§ **Problem statement**:
The data must be given again exactly as written, with all images omitted.

########

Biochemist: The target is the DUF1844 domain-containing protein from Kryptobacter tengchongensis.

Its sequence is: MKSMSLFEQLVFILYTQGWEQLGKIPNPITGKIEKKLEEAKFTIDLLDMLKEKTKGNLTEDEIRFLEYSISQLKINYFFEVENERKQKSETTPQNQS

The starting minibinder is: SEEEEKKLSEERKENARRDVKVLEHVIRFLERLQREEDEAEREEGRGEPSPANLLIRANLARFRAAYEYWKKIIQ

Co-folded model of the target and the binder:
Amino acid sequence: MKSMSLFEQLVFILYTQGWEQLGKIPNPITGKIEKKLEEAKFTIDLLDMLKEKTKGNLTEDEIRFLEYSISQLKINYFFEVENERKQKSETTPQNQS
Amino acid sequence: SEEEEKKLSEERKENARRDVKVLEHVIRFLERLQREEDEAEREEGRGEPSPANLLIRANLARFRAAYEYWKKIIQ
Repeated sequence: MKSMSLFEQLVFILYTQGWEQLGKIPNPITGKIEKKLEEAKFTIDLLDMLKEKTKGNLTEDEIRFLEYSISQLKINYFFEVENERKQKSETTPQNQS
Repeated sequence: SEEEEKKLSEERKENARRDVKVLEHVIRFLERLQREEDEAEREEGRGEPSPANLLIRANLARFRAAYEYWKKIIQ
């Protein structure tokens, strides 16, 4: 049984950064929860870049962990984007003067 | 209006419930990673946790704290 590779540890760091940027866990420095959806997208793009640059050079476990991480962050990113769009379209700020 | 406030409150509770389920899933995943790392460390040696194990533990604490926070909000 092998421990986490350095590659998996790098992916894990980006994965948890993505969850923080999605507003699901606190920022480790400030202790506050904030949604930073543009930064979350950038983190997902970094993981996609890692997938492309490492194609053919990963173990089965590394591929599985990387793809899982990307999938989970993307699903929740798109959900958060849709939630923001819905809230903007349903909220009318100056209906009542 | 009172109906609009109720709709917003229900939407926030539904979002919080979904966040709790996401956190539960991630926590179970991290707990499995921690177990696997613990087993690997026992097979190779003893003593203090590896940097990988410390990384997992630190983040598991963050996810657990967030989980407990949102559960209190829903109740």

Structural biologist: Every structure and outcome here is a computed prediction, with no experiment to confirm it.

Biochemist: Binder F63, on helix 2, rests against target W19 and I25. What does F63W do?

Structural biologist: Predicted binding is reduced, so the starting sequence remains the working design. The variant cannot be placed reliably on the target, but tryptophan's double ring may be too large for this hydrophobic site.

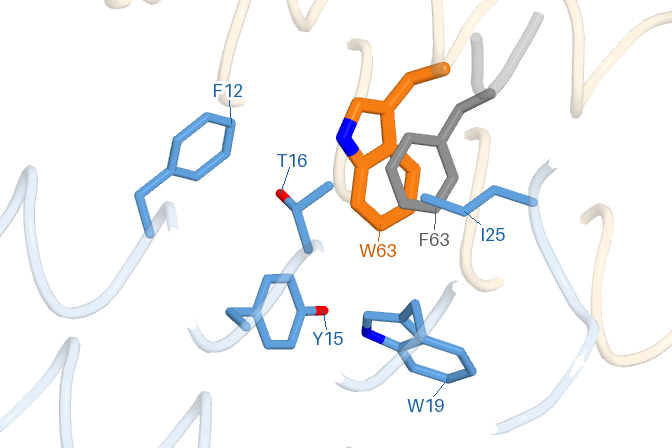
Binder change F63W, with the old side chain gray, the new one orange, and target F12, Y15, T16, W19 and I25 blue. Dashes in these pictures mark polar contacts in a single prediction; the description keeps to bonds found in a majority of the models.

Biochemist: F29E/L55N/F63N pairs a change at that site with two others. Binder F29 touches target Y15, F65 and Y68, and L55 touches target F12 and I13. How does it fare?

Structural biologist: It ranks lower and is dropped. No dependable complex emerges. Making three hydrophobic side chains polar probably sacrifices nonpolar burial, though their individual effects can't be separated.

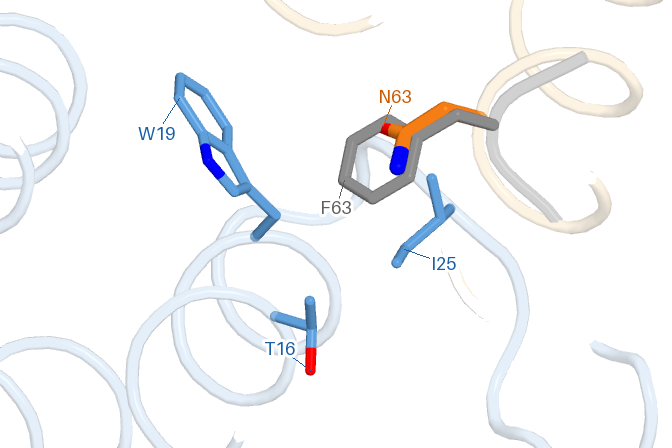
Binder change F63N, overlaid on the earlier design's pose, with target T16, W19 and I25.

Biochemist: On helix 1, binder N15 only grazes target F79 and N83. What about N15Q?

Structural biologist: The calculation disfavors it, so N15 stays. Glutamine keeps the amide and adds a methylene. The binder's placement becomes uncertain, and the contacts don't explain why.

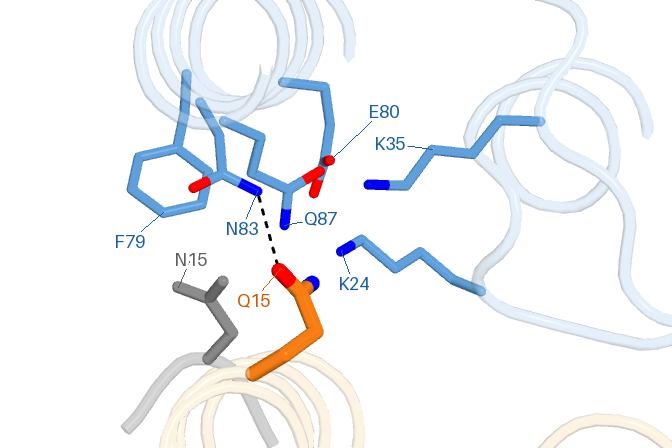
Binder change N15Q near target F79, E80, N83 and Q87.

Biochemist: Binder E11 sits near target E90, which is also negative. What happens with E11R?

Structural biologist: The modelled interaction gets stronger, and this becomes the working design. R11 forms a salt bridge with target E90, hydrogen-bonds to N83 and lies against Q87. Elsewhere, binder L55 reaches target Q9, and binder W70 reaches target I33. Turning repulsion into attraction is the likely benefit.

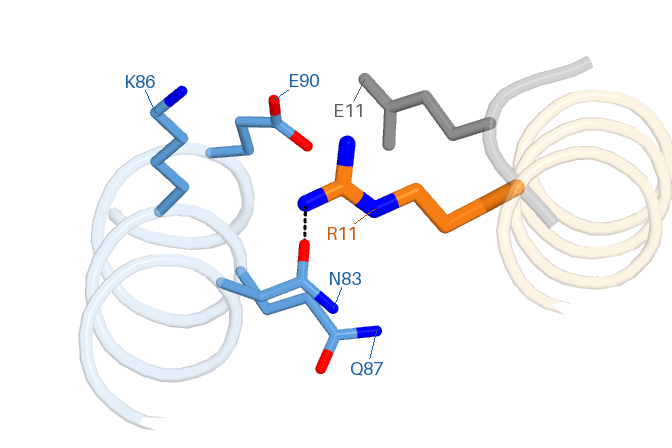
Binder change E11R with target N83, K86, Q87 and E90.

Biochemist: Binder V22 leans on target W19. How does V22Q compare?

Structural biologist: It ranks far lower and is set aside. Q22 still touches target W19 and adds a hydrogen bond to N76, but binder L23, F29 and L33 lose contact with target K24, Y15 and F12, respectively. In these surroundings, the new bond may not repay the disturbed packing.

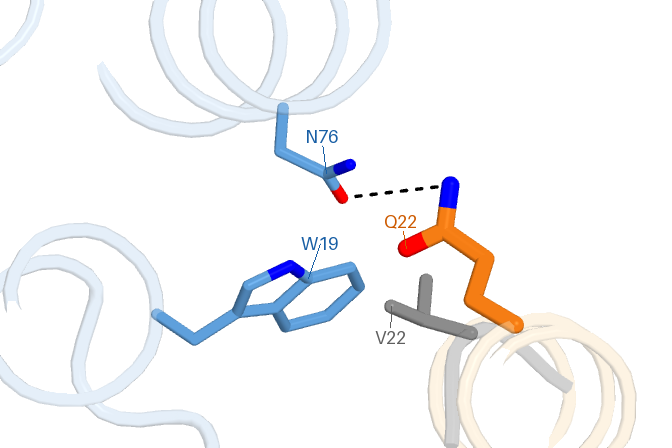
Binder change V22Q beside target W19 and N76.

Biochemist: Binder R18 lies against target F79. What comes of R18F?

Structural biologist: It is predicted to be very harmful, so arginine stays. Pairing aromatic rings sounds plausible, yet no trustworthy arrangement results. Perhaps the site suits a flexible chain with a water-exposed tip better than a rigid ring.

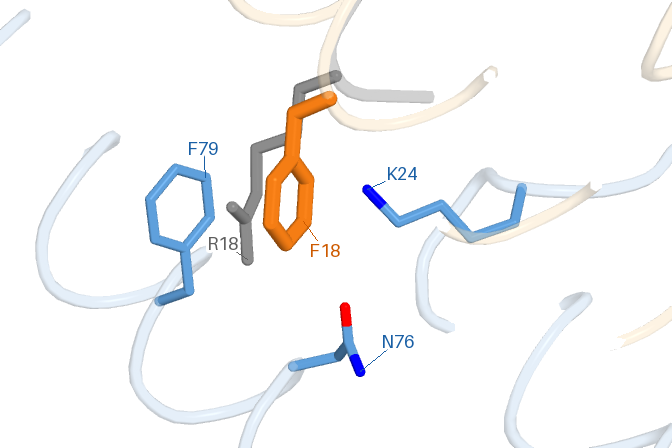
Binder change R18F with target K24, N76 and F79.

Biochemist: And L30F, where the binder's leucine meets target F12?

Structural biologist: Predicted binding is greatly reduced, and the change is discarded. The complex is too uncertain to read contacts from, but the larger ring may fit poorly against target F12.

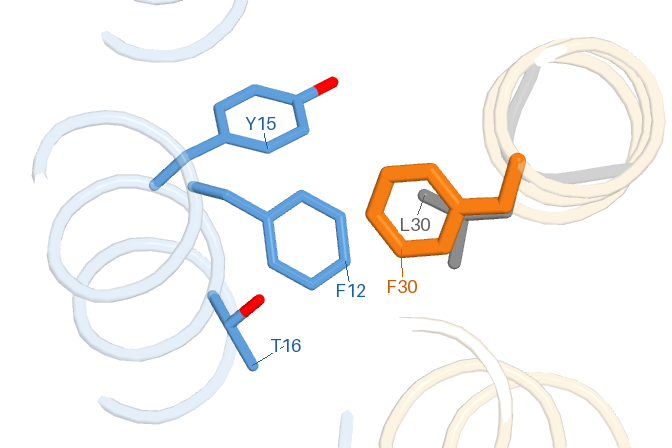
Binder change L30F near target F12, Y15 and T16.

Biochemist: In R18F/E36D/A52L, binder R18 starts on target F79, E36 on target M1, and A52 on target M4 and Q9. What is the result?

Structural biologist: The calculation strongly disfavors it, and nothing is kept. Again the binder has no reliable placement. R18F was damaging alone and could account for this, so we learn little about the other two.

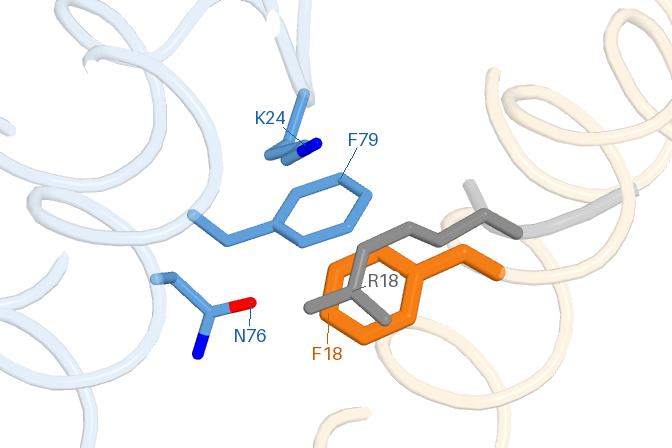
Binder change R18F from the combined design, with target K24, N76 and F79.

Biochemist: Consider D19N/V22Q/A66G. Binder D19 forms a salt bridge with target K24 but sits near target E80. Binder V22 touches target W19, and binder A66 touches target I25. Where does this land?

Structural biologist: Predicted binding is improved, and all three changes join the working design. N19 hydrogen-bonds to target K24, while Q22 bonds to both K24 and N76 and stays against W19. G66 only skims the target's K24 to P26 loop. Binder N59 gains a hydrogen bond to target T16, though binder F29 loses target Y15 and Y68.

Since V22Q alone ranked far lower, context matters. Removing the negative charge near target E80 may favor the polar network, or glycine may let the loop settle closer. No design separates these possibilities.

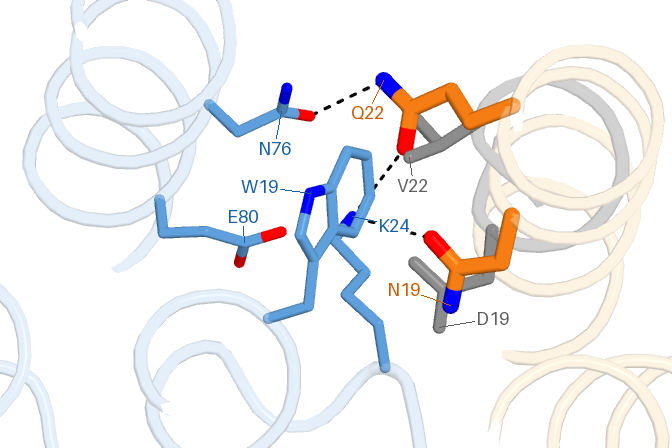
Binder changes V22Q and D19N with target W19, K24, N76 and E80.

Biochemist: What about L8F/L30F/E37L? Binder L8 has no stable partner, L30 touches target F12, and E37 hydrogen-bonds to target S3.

########

§ **Response**:
Biochemist: The target is the DUF1844 domain-containing protein from Kryptobacter tengchongensis.

Its sequence is: MKSMSLFEQLVFILYTQGWEQLGKIPNPITGKIEKKLEEAKFTIDLLDMLKEKTKGNLTEDEIRFLEYSISQLKINYFFEVENERKQKSETTPQNQS

The starting minibinder is: SEEEEKKLSEERKENARRDVKVLEHVIRFLERLQREEDEAEREEGRGEPSPANLLIRANLARFRAAYEYWKKIIQ

Co-folded model of the target and the binder:
Amino acid sequence: MKSMSLFEQLVFILYTQGWEQLGKIPNPITGKIEKKLEEAKFTIDLLDMLKEKTKGNLTEDEIRFLEYSISQLKINYFFEVENERKQKSETTPQNQS
Amino acid sequence: SEEEEKKLSEERKENARRDVKVLEHVIRFLERLQREEDEAEREEGRGEPSPANLLIRANLARFRAAYEYWKKIIQ
Repeated sequence: MKSMSLFEQLVFILYTQGWEQLGKIPNPITGKIEKKLEEAKFTIDLLDMLKEKTKGNLTEDEIRFLEYSISQLKINYFFEVENERKQKSETTPQNQS
Repeated sequence: SEEEEKKLSEERKENARRDVKVLEHVIRFLERLQREEDEAEREEGRGEPSPANLLIRANLARFRAAYEYWKKIIQ
């Protein structure tokens, strides 16, 4: 049984950064929860870049962990984007003067 | 209006419930990673946790704290 590779540890760091940027866990420095959806997208793009640059050079476990991480962050990113769009379209700020 | 406030409150509770389920899933995943790392460390040696194990533990604490926070909000 092998421990986490350095590659998996790098992916894990980006994965948890993505969850923080999605507003699901606190920022480790400030202790506050904030949604930073543009930064979350950038983190997902970094993981996609890692997938492309490492194609053919990963173990089965590394591929599985990387793809899982990307999938989970993307699903929740798109959900958060849709939630923001819905809230903007349903909220009318100056209906009542 | 009172109906609009109720709709917003229900939407926030539904979002919080979904966040709790996401956190539960991630926590179970991290707990499995921690177990696997613990087993690997026992097979190779003893003593203090590896940097990988410390990384997992630190983040598991963050996810657990967030989980407990949102559960209190829903109740």

Structural biologist: Every structure and outcome here is a computed prediction, with no experiment to confirm it.

Biochemist: Binder F63, on helix 2, rests against target W19 and I25. What does F63W do?

Structural biologist: Predicted binding is reduced, so the starting sequence remains the working design. The variant cannot be placed reliably on the target, but tryptophan's double ring may be too large for this hydrophobic site.

Binder change F63W, with the old side chain gray, the new one orange, and target F12, Y15, T16, W19 and I25 blue. Dashes in these pictures mark polar contacts in a single prediction; the description keeps to bonds found in a majority of the models.

Biochemist: F29E/L55N/F63N pairs a change at that site with two others. Binder F29 touches target Y15, F65 and Y68, and L55 touches target F12 and I13. How does it fare?

Structural biologist: It ranks lower and is dropped. No dependable complex emerges. Making three hydrophobic side chains polar probably sacrifices nonpolar burial, though their individual effects can't be separated.

Binder change F63N, overlaid on the earlier design's pose, with target T16, W19 and I25.

Biochemist: On helix 1, binder N15 only grazes target F79 and N83. What about N15Q?

Structural biologist: The calculation disfavors it, so N15 stays. Glutamine keeps the amide and adds a methylene. The binder's placement becomes uncertain, and the contacts don't explain why.

Binder change N15Q near target F79, E80, N83 and Q87.

Biochemist: Binder E11 sits near target E90, which is also negative. What happens with E11R?

Structural biologist: The modelled interaction gets stronger, and this becomes the working design. R11 forms a salt bridge with target E90, hydrogen-bonds to N83 and lies against Q87. Elsewhere, binder L55 reaches target Q9, and binder W70 reaches target I33. Turning repulsion into attraction is the likely benefit.

Binder change E11R with target N83, K86, Q87 and E90.

Biochemist: Binder V22 leans on target W19. How does V22Q compare?

Structural biologist: It ranks far lower and is set aside. Q22 still touches target W19 and adds a hydrogen bond to N76, but binder L23, F29 and L33 lose contact with target K24, Y15 and F12, respectively. In these surroundings, the new bond may not repay the disturbed packing.

Binder change V22Q beside target W19 and N76.

Biochemist: Binder R18 lies against target F79. What comes of R18F?

Structural biologist: It is predicted to be very harmful, so arginine stays. Pairing aromatic rings sounds plausible, yet no trustworthy arrangement results. Perhaps the site suits a flexible chain with a water-exposed tip better than a rigid ring.

Binder change R18F with target K24, N76 and F79.

Biochemist: And L30F, where the binder's leucine meets target F12?

Structural biologist: Predicted binding is greatly reduced, and the change is discarded. The complex is too uncertain to read contacts from, but the larger ring may fit poorly against target F12.

Binder change L30F near target F12, Y15 and T16.

Biochemist: In R18F/E36D/A52L, binder R18 starts on target F79, E36 on target M1, and A52 on target M4 and Q9. What is the result?

Structural biologist: The calculation strongly disfavors it, and nothing is kept. Again the binder has no reliable placement. R18F was damaging alone and could account for this, so we learn little about the other two.

Binder change R18F from the combined design, with target K24, N76 and F79.

Biochemist: Consider D19N/V22Q/A66G. Binder D19 forms a salt bridge with target K24 but sits near target E80. Binder V22 touches target W19, and binder A66 touches target I25. Where does this land?

Structural biologist: Predicted binding is improved, and all three changes join the working design. N19 hydrogen-bonds to target K24, while Q22 bonds to both K24 and N76 and stays against W19. G66 only skims the target's K24 to P26 loop. Binder N59 gains a hydrogen bond to target T16, though binder F29 loses target Y15 and Y68.

Since V22Q alone ranked far lower, context matters. Removing the negative charge near target E80 may favor the polar network, or glycine may let the loop settle closer. No design separates these possibilities.

Binder changes V22Q and D19N with target W19, K24, N76 and E80.

Biochemist: What about L8F/L30F/E37L? Binder L8 has no stable partner, L30 touches target F12, and E37 hydrogen-bonds to target S3.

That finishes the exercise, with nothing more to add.